Highly configurable API with multiple LLM inference backends and persistent storage.
- Start-up
- Generation Playground
- Assistant Playground
- Semantic Search Playground
- Tuning Playground
- Architecture
# Install & activate
> uv sync && source .venv/bin/activate
# Download model
> python scripts/download_model.py transformers google/gemma-3-270m --output-dir ./models/gemma-3-270m
# start backend
> python main.py --config config.yaml
> cd frontend
> npm install
> npm run dev
Backend API: http://localhost:8000
| Docs: http://localhost:8000/docs
Frontend UI: http://localhost:5173
Development (config.development.yaml
):
database:
url: "sqlite+aiosqlite:///./data/conversations.db"

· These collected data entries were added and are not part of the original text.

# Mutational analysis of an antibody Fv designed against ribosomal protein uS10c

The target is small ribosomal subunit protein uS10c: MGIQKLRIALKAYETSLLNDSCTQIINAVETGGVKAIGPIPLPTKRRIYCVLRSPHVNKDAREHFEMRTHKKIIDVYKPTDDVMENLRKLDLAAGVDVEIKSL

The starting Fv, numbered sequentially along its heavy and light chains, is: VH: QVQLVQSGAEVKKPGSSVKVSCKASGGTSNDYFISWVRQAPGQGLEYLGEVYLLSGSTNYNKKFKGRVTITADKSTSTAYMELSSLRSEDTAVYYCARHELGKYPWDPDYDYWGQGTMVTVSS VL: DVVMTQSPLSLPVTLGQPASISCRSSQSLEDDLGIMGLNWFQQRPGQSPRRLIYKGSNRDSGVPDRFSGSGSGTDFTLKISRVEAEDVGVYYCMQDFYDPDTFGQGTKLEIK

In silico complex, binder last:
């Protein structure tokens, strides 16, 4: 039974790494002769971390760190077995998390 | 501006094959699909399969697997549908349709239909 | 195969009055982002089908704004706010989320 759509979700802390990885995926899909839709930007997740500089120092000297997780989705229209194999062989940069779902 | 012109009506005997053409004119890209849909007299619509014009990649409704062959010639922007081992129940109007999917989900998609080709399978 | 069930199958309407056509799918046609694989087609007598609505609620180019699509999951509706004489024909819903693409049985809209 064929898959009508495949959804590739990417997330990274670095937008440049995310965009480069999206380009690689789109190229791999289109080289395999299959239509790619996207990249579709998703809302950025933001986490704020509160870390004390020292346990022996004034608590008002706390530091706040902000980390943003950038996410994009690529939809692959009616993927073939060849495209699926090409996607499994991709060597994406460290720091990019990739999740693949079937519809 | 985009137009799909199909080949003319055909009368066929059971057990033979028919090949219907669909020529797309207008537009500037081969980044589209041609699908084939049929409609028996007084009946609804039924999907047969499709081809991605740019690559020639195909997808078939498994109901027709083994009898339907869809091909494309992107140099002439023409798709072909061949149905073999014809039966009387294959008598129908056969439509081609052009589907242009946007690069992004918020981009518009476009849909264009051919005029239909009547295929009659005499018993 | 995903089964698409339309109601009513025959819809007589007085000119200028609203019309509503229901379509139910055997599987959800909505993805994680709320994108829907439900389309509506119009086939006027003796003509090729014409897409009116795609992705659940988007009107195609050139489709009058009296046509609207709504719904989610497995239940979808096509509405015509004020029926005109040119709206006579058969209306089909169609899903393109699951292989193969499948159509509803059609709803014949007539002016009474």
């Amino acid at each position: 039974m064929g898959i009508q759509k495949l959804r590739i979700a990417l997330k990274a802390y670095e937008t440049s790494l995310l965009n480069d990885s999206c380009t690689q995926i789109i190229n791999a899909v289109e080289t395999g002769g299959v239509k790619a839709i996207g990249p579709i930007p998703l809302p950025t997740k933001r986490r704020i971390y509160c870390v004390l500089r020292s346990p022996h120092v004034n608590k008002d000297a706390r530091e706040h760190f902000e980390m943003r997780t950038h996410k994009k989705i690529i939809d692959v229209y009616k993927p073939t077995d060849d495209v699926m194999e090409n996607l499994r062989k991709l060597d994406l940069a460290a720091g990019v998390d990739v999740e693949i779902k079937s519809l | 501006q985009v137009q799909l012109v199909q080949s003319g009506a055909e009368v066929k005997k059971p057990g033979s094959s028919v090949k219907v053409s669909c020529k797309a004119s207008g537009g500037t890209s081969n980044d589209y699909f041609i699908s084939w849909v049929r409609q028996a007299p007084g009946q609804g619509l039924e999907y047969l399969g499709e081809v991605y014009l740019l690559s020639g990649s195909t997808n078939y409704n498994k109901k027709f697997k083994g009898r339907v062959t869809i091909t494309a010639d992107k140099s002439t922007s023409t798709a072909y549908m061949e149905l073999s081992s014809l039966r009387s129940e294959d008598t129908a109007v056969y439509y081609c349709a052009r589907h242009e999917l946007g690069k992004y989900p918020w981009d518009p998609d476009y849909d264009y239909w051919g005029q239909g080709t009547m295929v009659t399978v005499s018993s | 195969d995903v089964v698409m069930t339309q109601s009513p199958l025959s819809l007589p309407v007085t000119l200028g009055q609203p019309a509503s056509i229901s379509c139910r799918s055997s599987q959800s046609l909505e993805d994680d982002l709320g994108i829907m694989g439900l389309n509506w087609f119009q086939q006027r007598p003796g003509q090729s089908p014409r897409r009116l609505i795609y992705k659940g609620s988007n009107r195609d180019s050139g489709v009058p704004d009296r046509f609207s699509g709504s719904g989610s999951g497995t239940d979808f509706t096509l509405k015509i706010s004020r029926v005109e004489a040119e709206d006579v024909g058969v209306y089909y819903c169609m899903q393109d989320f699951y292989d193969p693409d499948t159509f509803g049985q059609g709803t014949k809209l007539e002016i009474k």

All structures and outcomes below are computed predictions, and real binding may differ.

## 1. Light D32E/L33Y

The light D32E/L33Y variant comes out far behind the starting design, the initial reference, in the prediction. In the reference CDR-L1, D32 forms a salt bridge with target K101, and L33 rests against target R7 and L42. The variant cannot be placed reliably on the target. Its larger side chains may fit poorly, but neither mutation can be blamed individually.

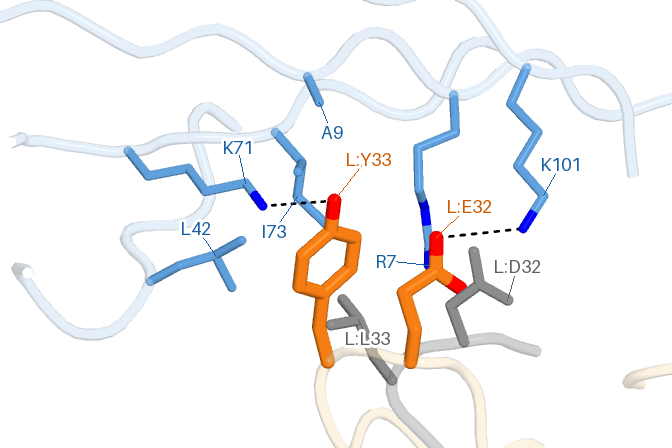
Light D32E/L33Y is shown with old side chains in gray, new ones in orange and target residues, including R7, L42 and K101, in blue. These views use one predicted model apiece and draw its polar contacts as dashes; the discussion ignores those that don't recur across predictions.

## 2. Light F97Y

echo: true # SQL query logging
logging:
level: "DEBUG"
enable_console: true
enable_file: true
json_format: false
Production (config.production.yaml
):
database:
url: "${DATABASE_URL}"
echo: false
pool_size: 20
logging:
level: "INFO"
enable_console: false
enable_file: true
json_format: true
Backend | Best For | Features |
---|---|---|
Transformers | Research, wide compatibility | Quantization, GPU acceleration |
llama.cpp | CPU inference, low memory | GGUF format, hybrid CPU/GPU |
vLLM | Production, high throughput | PagedAttention, tensor parallel |
Ollama | Easy setup, model management | Built-in downloads, streaming |
- React UI (TypeScript, Vite, Tailwind CSS)
- Text Generation (Text completion interface)
- Continue and expand writing with AI assistance
# generation
curl -X POST http://localhost:8000/generate \
-d '{"prompt": "Hello", "parameters": {"temperature": 0.7}}'
# Stateless chat
curl -X POST http://localhost:8000/chat \
-d '{"messages": [{"role": "user", "content": "Hi"}]}'
- Real-time conversations with message history
- Session-based conversations (Persistent SQL database storage)
- Conversation Management (List, view, and delete conversation sessions)
# Start conversation
SESSION_ID=$(curl -X POST http://localhost:8000/conversations/start \
-H "Content-Type: application/json" \
-d '{"system_prompt": "You are helpful"}' | jq -r '.session_id')
# Send messages
curl -X POST http://localhost:8000/conversations/$SESSION_ID/message \
-H "Content-Type: application/json" \
-d '{"message": "Hello!", "parameters": {"max_tokens": 100}}'
# Get history
curl http://localhost:8000/conversations/$SESSION_ID
- Multiple Backends (Transformers, llama.cpp, vLLM, Ollama)
- Dual Modes (text completion + assistant chat)
- Logging (File rotation, JSON format, configurable levels)
- Plug & Play (Config-driven model/backend switching)
- RAG (Retrieval-Augmented Generation) (Semantic search with ChromaDB)
- Document Processing (PDF, Word, TXT file upload and chunking)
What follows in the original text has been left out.